→ Task:
Take each line from the material below that includes the string "model" and copy it.

→ Extracted information:
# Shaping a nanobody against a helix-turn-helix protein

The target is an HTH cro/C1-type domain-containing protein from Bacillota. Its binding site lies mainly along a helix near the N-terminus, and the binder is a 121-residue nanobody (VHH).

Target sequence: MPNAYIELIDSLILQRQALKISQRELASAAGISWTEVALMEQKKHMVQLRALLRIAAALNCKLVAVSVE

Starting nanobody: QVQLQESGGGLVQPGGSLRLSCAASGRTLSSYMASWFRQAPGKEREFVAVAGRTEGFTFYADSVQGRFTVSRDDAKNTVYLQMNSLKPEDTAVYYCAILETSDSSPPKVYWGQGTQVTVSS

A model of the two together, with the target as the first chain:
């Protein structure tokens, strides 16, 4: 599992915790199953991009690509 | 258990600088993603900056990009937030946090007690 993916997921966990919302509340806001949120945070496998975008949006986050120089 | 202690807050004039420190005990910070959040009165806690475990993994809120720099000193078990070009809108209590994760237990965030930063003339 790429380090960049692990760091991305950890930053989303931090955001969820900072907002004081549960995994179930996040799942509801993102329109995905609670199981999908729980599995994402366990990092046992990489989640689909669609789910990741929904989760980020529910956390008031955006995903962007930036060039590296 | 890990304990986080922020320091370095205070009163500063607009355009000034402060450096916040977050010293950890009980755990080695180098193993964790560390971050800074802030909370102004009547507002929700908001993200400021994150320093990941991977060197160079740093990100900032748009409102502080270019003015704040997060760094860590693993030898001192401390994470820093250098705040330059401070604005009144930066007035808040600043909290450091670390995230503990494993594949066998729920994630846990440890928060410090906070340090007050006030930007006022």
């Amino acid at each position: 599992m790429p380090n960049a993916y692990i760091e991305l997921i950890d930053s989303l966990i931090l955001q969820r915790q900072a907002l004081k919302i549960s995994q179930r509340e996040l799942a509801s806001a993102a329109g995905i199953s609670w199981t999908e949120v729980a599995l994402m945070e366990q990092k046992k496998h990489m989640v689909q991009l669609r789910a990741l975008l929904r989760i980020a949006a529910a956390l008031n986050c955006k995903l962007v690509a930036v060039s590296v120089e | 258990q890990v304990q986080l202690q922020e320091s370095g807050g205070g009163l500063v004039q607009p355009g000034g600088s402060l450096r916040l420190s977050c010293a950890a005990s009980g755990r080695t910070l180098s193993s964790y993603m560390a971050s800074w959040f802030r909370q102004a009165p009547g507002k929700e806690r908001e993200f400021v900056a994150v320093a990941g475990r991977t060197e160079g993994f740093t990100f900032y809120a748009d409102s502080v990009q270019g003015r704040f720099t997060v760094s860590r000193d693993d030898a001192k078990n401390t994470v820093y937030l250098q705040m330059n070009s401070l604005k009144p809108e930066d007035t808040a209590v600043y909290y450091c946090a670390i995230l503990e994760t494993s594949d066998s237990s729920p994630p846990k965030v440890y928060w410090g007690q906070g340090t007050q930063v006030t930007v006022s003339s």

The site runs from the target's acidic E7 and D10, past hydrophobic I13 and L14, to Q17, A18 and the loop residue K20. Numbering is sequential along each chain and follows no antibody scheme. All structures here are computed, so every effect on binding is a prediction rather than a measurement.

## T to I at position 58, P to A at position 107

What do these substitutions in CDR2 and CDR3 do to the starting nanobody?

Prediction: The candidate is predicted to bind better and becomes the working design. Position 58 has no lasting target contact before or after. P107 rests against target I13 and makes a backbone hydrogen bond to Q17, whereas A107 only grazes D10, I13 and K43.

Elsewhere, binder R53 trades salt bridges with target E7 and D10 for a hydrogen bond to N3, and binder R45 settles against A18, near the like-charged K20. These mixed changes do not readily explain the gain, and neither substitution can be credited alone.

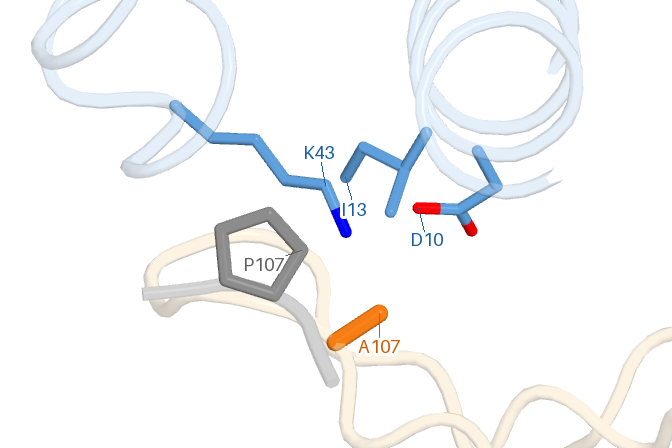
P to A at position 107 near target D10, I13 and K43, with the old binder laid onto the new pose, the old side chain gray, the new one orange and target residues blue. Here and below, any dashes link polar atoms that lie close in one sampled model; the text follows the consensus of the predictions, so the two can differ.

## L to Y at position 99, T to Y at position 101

→ Solution to this exercise:
A model of the two together, with the target as the first chain:
P to A at position 107 near target D10, I13 and K43, with the old binder laid onto the new pose, the old side chain gray, the new one orange and target residues blue. Here and below, any dashes link polar atoms that lie close in one sampled model; the text follows the consensus of the predictions, so the two can differ.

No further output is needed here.